*** Opening Dataset ***

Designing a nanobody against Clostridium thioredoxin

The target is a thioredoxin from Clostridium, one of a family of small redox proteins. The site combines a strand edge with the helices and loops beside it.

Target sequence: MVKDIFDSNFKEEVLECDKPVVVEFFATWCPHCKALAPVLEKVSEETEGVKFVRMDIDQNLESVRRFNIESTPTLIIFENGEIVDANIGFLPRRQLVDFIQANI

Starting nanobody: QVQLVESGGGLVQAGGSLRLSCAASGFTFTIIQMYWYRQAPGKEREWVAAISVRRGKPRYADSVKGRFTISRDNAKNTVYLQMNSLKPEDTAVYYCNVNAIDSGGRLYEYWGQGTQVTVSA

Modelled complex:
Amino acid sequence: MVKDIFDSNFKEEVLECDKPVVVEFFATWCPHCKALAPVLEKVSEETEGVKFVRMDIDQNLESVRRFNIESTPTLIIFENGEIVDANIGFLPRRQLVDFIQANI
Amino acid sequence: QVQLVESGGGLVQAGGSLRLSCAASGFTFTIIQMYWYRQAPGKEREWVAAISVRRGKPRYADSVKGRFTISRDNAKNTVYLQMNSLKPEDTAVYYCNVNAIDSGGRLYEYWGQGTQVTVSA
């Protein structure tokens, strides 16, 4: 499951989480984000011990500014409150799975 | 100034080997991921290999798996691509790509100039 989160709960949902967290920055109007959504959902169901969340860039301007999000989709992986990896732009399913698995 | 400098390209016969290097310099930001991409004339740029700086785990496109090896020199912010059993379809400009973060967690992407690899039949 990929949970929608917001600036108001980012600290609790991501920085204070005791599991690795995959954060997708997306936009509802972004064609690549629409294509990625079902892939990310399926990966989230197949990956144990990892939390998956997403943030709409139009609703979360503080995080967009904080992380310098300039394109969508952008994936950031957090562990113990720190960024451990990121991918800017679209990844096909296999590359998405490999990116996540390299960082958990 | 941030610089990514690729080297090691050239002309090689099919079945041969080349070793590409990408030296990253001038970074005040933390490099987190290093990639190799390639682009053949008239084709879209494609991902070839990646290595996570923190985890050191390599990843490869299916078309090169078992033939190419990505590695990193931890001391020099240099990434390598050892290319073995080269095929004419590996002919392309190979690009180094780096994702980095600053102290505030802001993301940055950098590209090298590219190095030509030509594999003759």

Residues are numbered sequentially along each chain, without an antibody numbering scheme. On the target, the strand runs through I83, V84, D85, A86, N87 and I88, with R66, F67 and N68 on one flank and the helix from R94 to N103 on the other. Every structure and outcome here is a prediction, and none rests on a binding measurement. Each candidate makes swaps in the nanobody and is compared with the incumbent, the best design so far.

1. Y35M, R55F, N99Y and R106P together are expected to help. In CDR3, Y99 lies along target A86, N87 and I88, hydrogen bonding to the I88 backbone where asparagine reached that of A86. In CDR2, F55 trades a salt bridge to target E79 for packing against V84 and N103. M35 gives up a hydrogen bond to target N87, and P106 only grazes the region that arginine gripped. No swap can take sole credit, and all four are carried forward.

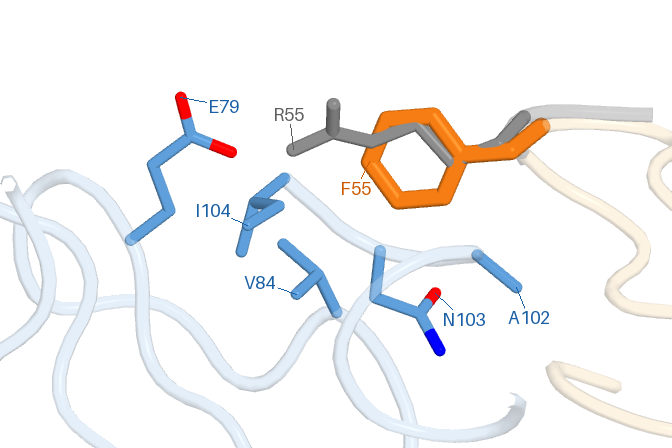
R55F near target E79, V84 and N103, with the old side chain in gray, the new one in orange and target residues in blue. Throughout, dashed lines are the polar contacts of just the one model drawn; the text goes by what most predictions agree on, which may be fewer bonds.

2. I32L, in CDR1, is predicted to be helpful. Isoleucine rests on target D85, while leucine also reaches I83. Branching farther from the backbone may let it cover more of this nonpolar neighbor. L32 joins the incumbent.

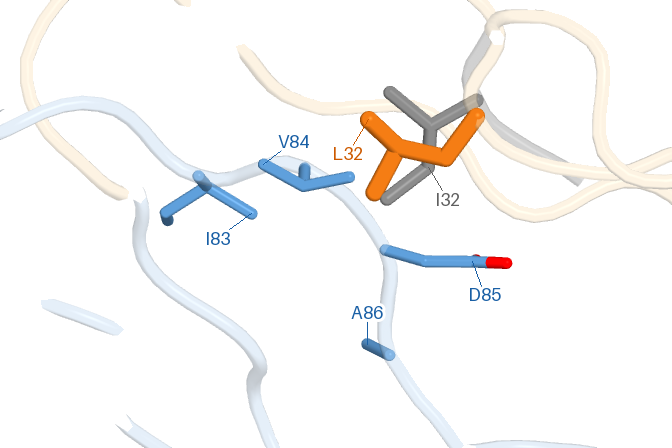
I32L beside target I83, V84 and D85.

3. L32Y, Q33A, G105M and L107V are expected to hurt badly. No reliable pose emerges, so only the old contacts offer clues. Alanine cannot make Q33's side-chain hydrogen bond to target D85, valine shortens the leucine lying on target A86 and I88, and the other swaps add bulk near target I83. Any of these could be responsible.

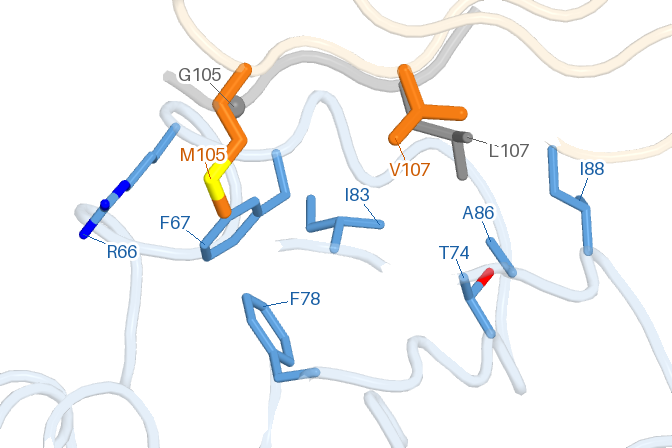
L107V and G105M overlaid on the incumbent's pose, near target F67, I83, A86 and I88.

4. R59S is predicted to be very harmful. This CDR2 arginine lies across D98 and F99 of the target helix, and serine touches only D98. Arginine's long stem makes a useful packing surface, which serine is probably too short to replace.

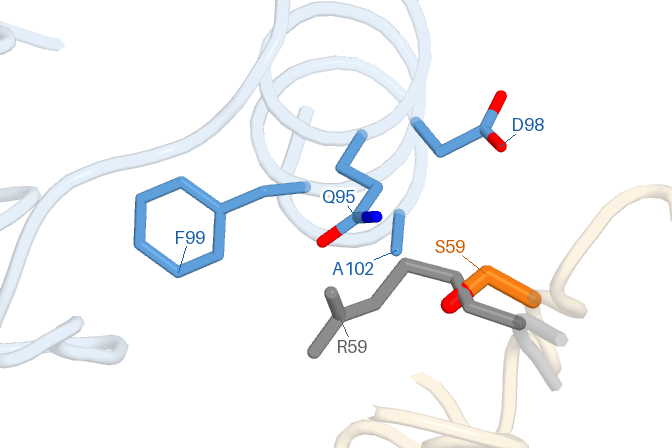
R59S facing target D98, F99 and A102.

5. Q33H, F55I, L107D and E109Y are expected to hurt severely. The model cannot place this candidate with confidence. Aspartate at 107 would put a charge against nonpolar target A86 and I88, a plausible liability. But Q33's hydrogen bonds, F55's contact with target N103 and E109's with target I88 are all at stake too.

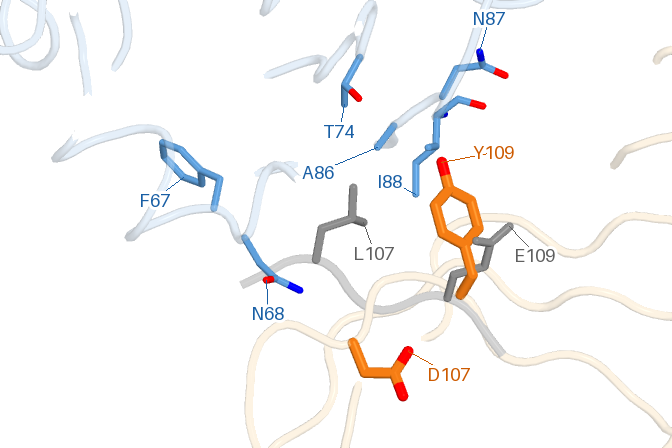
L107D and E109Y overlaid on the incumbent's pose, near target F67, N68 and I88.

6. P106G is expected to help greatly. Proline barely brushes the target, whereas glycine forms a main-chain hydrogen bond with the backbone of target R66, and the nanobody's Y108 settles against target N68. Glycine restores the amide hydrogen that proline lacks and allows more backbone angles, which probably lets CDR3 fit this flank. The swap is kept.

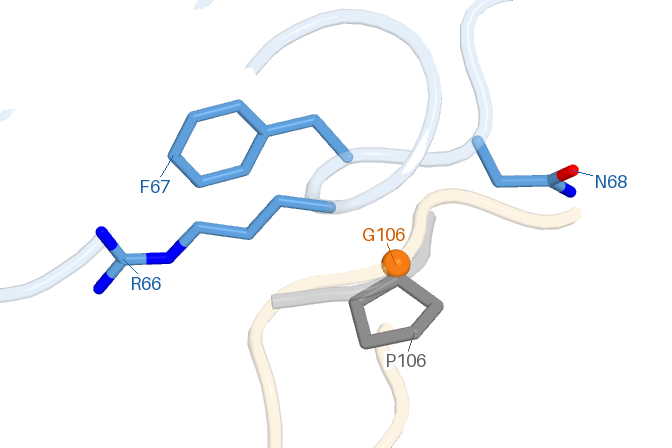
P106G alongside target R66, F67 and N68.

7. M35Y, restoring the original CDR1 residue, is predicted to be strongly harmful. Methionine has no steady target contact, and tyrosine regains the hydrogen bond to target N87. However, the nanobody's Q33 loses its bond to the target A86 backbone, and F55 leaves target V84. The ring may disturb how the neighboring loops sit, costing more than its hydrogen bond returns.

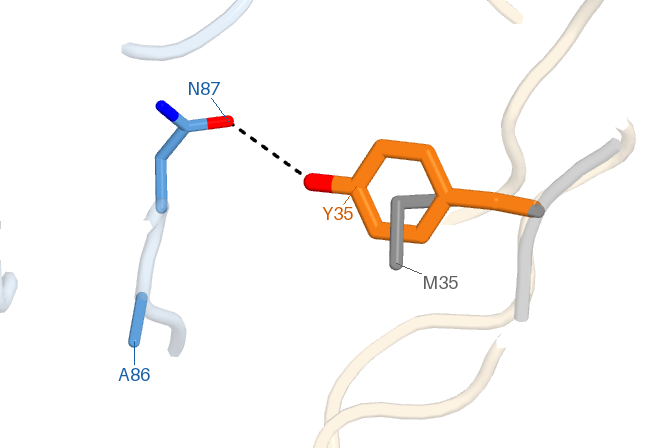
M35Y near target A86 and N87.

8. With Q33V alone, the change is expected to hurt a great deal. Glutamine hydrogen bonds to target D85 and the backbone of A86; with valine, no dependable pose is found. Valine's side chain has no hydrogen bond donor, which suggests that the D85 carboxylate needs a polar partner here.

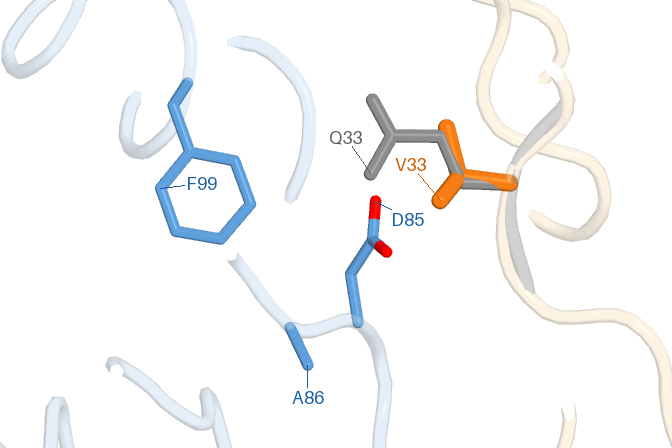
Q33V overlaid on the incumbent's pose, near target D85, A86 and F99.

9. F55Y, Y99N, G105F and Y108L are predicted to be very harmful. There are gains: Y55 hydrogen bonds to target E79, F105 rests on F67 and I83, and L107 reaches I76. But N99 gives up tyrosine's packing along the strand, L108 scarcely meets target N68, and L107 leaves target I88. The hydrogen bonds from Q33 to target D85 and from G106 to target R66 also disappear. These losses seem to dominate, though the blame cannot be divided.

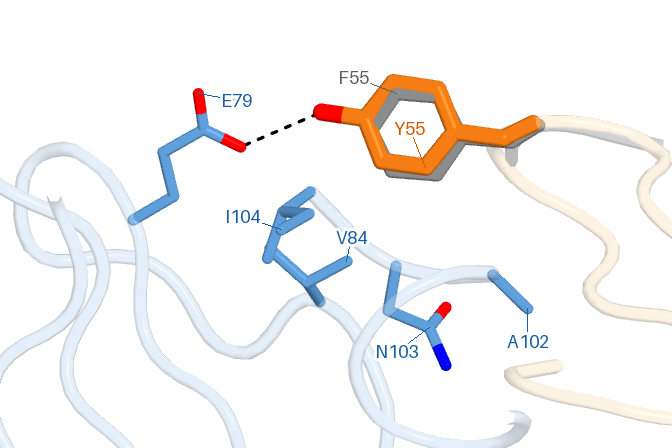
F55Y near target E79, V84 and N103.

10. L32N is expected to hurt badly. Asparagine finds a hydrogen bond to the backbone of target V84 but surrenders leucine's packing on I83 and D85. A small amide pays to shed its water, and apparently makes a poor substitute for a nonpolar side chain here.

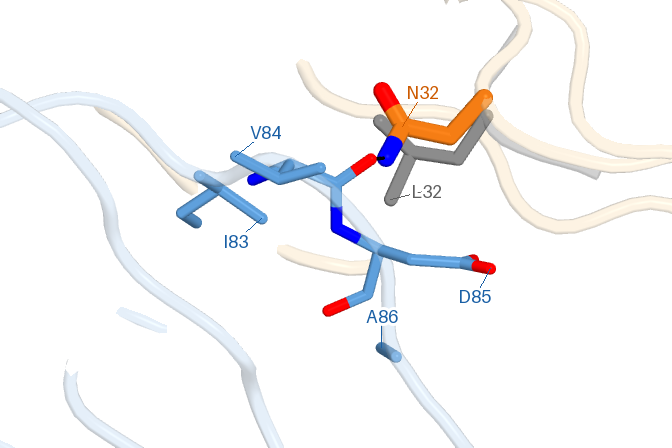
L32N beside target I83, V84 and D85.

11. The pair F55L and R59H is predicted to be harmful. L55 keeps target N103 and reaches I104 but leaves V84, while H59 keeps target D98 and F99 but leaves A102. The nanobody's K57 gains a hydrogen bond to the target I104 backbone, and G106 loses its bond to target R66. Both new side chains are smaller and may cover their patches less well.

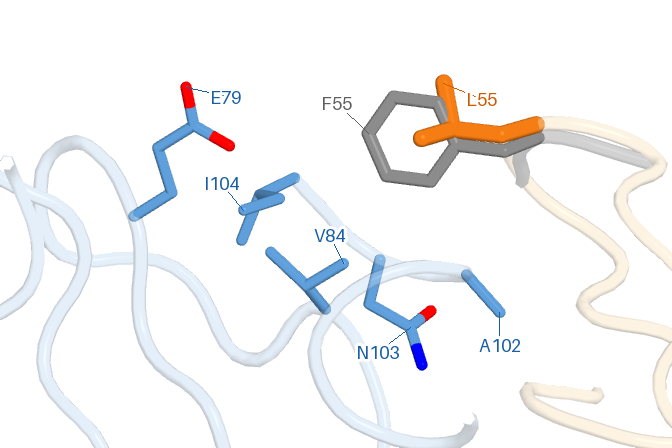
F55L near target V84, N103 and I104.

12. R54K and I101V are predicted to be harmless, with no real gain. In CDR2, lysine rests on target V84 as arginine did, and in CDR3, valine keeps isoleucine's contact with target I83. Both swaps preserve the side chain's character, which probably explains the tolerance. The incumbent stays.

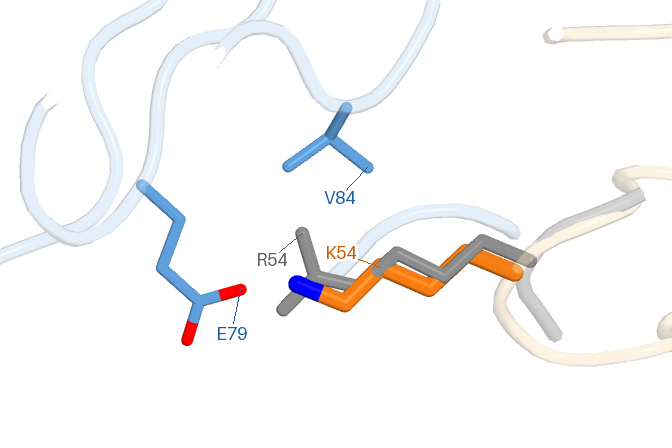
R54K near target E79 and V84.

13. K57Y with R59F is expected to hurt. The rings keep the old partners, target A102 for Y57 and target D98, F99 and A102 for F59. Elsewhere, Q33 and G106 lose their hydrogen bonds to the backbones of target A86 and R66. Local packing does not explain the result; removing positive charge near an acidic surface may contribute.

*** Closing Dataset ***

Task item: Every line above should be returned word for word, with the pictures left behind.

Written reply:
Designing a nanobody against Clostridium thioredoxin

The target is a thioredoxin from Clostridium, one of a family of small redox proteins. The site combines a strand edge with the helices and loops beside it.

Target sequence: MVKDIFDSNFKEEVLECDKPVVVEFFATWCPHCKALAPVLEKVSEETEGVKFVRMDIDQNLESVRRFNIESTPTLIIFENGEIVDANIGFLPRRQLVDFIQANI

Starting nanobody: QVQLVESGGGLVQAGGSLRLSCAASGFTFTIIQMYWYRQAPGKEREWVAAISVRRGKPRYADSVKGRFTISRDNAKNTVYLQMNSLKPEDTAVYYCNVNAIDSGGRLYEYWGQGTQVTVSA

Modelled complex:
Amino acid sequence: MVKDIFDSNFKEEVLECDKPVVVEFFATWCPHCKALAPVLEKVSEETEGVKFVRMDIDQNLESVRRFNIESTPTLIIFENGEIVDANIGFLPRRQLVDFIQANI
Amino acid sequence: QVQLVESGGGLVQAGGSLRLSCAASGFTFTIIQMYWYRQAPGKEREWVAAISVRRGKPRYADSVKGRFTISRDNAKNTVYLQMNSLKPEDTAVYYCNVNAIDSGGRLYEYWGQGTQVTVSA
């Protein structure tokens, strides 16, 4: 499951989480984000011990500014409150799975 | 100034080997991921290999798996691509790509100039 989160709960949902967290920055109007959504959902169901969340860039301007999000989709992986990896732009399913698995 | 400098390209016969290097310099930001991409004339740029700086785990496109090896020199912010059993379809400009973060967690992407690899039949 990929949970929608917001600036108001980012600290609790991501920085204070005791599991690795995959954060997708997306936009509802972004064609690549629409294509990625079902892939990310399926990966989230197949990956144990990892939390998956997403943030709409139009609703979360503080995080967009904080992380310098300039394109969508952008994936950031957090562990113990720190960024451990990121991918800017679209990844096909296999590359998405490999990116996540390299960082958990 | 941030610089990514690729080297090691050239002309090689099919079945041969080349070793590409990408030296990253001038970074005040933390490099987190290093990639190799390639682009053949008239084709879209494609991902070839990646290595996570923190985890050191390599990843490869299916078309090169078992033939190419990505590695990193931890001391020099240099990434390598050892290319073995080269095929004419590996002919392309190979690009180094780096994702980095600053102290505030802001993301940055950098590209090298590219190095030509030509594999003759």

Residues are numbered sequentially along each chain, without an antibody numbering scheme. On the target, the strand runs through I83, V84, D85, A86, N87 and I88, with R66, F67 and N68 on one flank and the helix from R94 to N103 on the other. Every structure and outcome here is a prediction, and none rests on a binding measurement. Each candidate makes swaps in the nanobody and is compared with the incumbent, the best design so far.

1. Y35M, R55F, N99Y and R106P together are expected to help. In CDR3, Y99 lies along target A86, N87 and I88, hydrogen bonding to the I88 backbone where asparagine reached that of A86. In CDR2, F55 trades a salt bridge to target E79 for packing against V84 and N103. M35 gives up a hydrogen bond to target N87, and P106 only grazes the region that arginine gripped. No swap can take sole credit, and all four are carried forward.

R55F near target E79, V84 and N103, with the old side chain in gray, the new one in orange and target residues in blue. Throughout, dashed lines are the polar contacts of just the one model drawn; the text goes by what most predictions agree on, which may be fewer bonds.

2. I32L, in CDR1, is predicted to be helpful. Isoleucine rests on target D85, while leucine also reaches I83. Branching farther from the backbone may let it cover more of this nonpolar neighbor. L32 joins the incumbent.

I32L beside target I83, V84 and D85.

3. L32Y, Q33A, G105M and L107V are expected to hurt badly. No reliable pose emerges, so only the old contacts offer clues. Alanine cannot make Q33's side-chain hydrogen bond to target D85, valine shortens the leucine lying on target A86 and I88, and the other swaps add bulk near target I83. Any of these could be responsible.

L107V and G105M overlaid on the incumbent's pose, near target F67, I83, A86 and I88.

4. R59S is predicted to be very harmful. This CDR2 arginine lies across D98 and F99 of the target helix, and serine touches only D98. Arginine's long stem makes a useful packing surface, which serine is probably too short to replace.

R59S facing target D98, F99 and A102.

5. Q33H, F55I, L107D and E109Y are expected to hurt severely. The model cannot place this candidate with confidence. Aspartate at 107 would put a charge against nonpolar target A86 and I88, a plausible liability. But Q33's hydrogen bonds, F55's contact with target N103 and E109's with target I88 are all at stake too.

L107D and E109Y overlaid on the incumbent's pose, near target F67, N68 and I88.

6. P106G is expected to help greatly. Proline barely brushes the target, whereas glycine forms a main-chain hydrogen bond with the backbone of target R66, and the nanobody's Y108 settles against target N68. Glycine restores the amide hydrogen that proline lacks and allows more backbone angles, which probably lets CDR3 fit this flank. The swap is kept.

P106G alongside target R66, F67 and N68.

7. M35Y, restoring the original CDR1 residue, is predicted to be strongly harmful. Methionine has no steady target contact, and tyrosine regains the hydrogen bond to target N87. However, the nanobody's Q33 loses its bond to the target A86 backbone, and F55 leaves target V84. The ring may disturb how the neighboring loops sit, costing more than its hydrogen bond returns.

M35Y near target A86 and N87.

8. With Q33V alone, the change is expected to hurt a great deal. Glutamine hydrogen bonds to target D85 and the backbone of A86; with valine, no dependable pose is found. Valine's side chain has no hydrogen bond donor, which suggests that the D85 carboxylate needs a polar partner here.

Q33V overlaid on the incumbent's pose, near target D85, A86 and F99.

9. F55Y, Y99N, G105F and Y108L are predicted to be very harmful. There are gains: Y55 hydrogen bonds to target E79, F105 rests on F67 and I83, and L107 reaches I76. But N99 gives up tyrosine's packing along the strand, L108 scarcely meets target N68, and L107 leaves target I88. The hydrogen bonds from Q33 to target D85 and from G106 to target R66 also disappear. These losses seem to dominate, though the blame cannot be divided.

F55Y near target E79, V84 and N103.

10. L32N is expected to hurt badly. Asparagine finds a hydrogen bond to the backbone of target V84 but surrenders leucine's packing on I83 and D85. A small amide pays to shed its water, and apparently makes a poor substitute for a nonpolar side chain here.

L32N beside target I83, V84 and D85.

11. The pair F55L and R59H is predicted to be harmful. L55 keeps target N103 and reaches I104 but leaves V84, while H59 keeps target D98 and F99 but leaves A102. The nanobody's K57 gains a hydrogen bond to the target I104 backbone, and G106 loses its bond to target R66. Both new side chains are smaller and may cover their patches less well.

F55L near target V84, N103 and I104.

12. R54K and I101V are predicted to be harmless, with no real gain. In CDR2, lysine rests on target V84 as arginine did, and in CDR3, valine keeps isoleucine's contact with target I83. Both swaps preserve the side chain's character, which probably explains the tolerance. The incumbent stays.

R54K near target E79 and V84.

13. K57Y with R59F is expected to hurt. The rings keep the old partners, target A102 for Y57 and target D98, F99 and A102 for F59. Elsewhere, Q33 and G106 lose their hydrogen bonds to the backbones of target A86 and R66. Local packing does not explain the result; removing positive charge near an acidic surface may contribute.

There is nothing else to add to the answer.